云凰作势要往一旁倒,许嬷嬷眼疾手快的搀扶这才没让人注意,但庄慕白注意到了,云凰的样子,分明以为他是庄慕睿,现在才发现弄了,庆信余生。
虽然不知道怎么会将他认,但庄惠是他姑姑,云凰的真实性子他肯定知道,绝不想娶一个毒妇,就算没有这性子,光是身份,就已经让他不会有半点肖想。
好半天,云凰还是那副模样,许嬷嬷暗道不好,笑容勉强的说,“公主身子不适,失陪了。”

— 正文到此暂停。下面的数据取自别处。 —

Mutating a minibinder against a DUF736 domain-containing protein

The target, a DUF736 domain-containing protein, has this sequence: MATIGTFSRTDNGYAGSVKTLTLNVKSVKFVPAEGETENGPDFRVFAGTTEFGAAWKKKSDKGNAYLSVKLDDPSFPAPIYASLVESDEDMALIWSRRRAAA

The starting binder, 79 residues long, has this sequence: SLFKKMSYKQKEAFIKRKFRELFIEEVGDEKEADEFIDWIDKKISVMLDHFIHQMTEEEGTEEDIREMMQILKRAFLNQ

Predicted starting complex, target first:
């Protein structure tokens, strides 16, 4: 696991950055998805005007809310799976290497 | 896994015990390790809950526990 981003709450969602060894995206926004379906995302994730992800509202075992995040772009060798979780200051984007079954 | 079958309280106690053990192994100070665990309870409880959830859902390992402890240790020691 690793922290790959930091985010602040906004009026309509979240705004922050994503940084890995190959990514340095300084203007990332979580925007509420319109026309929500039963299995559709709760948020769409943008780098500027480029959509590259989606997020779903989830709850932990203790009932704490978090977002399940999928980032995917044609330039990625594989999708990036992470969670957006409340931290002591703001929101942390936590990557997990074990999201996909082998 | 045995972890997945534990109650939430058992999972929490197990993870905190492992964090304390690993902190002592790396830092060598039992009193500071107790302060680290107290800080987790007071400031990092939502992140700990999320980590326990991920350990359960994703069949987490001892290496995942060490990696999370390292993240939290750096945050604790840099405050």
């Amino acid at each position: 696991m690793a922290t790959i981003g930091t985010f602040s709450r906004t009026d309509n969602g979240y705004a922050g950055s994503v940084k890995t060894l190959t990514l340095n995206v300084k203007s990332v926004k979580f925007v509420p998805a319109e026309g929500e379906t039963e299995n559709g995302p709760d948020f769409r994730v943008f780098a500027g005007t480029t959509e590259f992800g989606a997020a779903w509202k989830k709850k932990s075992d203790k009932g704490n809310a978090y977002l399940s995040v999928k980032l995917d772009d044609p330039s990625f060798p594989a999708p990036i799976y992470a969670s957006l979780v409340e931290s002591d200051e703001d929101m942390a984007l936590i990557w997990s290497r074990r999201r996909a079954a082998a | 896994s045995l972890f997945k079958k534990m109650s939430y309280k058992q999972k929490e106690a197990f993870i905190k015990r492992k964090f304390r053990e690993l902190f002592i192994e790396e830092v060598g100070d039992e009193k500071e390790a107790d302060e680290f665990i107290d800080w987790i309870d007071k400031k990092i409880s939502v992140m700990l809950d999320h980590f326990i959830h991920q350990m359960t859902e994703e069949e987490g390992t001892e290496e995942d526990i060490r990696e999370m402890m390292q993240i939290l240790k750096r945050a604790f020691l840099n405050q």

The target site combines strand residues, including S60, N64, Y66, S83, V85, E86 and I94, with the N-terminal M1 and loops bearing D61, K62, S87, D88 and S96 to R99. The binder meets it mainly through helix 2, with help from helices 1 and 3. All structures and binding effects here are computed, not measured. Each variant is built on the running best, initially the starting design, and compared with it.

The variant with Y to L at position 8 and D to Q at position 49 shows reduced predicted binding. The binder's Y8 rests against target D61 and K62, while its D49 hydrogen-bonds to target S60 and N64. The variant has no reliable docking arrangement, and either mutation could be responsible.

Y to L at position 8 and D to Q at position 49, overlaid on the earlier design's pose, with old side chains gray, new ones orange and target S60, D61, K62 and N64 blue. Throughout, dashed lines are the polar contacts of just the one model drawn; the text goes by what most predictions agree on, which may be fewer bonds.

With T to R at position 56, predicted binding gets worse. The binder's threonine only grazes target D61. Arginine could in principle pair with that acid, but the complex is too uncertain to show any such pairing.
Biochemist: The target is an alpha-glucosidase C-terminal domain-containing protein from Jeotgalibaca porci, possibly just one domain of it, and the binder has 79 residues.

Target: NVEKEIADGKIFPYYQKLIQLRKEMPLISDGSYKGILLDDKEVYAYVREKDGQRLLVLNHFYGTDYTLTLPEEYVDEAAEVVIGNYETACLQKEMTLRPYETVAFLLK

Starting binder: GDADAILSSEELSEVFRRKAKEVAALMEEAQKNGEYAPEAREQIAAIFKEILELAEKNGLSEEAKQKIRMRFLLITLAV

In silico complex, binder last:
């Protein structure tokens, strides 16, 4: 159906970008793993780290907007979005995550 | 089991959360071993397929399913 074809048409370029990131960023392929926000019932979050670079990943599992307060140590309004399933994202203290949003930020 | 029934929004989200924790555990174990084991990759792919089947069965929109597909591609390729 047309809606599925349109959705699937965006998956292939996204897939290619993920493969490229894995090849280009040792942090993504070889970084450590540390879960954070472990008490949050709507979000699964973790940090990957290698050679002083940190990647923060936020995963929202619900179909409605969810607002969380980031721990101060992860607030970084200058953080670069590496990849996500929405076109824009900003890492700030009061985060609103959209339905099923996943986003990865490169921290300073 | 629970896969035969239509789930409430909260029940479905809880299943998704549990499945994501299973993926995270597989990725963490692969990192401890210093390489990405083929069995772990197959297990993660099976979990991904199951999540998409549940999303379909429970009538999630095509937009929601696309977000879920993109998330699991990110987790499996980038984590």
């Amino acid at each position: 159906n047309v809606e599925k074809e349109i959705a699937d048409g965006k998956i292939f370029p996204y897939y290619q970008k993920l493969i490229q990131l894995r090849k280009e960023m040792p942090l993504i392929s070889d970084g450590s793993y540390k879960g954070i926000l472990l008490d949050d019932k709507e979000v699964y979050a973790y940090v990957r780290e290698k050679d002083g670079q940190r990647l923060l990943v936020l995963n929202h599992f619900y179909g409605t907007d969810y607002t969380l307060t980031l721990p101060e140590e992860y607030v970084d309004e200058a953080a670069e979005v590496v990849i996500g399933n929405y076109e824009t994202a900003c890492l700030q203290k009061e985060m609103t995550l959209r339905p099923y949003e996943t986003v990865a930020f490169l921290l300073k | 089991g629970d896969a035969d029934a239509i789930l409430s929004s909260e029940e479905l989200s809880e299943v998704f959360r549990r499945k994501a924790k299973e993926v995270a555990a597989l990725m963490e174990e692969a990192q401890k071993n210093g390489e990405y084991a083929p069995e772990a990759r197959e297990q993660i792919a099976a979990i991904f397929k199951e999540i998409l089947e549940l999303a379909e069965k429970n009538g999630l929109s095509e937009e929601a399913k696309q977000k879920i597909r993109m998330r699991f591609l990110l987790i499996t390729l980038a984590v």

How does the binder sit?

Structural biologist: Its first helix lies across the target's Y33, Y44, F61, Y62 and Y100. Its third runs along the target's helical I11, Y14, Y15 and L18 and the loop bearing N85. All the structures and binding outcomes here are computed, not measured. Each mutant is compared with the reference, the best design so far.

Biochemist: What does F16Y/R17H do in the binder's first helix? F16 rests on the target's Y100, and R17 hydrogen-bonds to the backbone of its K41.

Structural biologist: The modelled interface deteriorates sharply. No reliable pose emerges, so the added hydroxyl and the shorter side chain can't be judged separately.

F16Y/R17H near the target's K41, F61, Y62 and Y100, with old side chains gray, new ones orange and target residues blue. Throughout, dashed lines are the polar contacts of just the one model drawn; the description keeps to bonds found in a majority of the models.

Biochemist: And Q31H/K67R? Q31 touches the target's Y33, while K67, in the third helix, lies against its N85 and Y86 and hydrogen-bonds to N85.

“不,不可能,怎么可能!”回宫路上,云凰不可置信,一遍遍的呢喃细语,没有大发雷霆,怕是等反应过来,那板子她可受不了。
“公主,另一道圣旨都去庄家了,这已经”
“不,只要赶上,只要我能赶上的话!”
嬷嬷的话给她提了醒,立刻要一匹马,在城中策马扬鞭,红衣扬长飘荡,誓要与阻止宣读圣旨的公公,但在闹市上,惊扰了许多人,路边摊贩都损坏了许多物品,这也没留下云凰一个眼神。
这样的事,很快就令官府注意。
杨山今日休沐,只是跟从前廷尉府的好兄弟准备庆祝抓到杀害林子楠的凶手,在街边喝着酒,被人一打扰,酒都撒了。
“城中明令禁止骑马,云凰公主这是明知故犯!”
杨山没有说话,只是看着那一抹红一点点消失在街角。
“杨兄?”奇怪,杨山看云凰的眼神实在让他怀疑,但又不像男女之情,新任廷尉府的何止摇摇头叹气。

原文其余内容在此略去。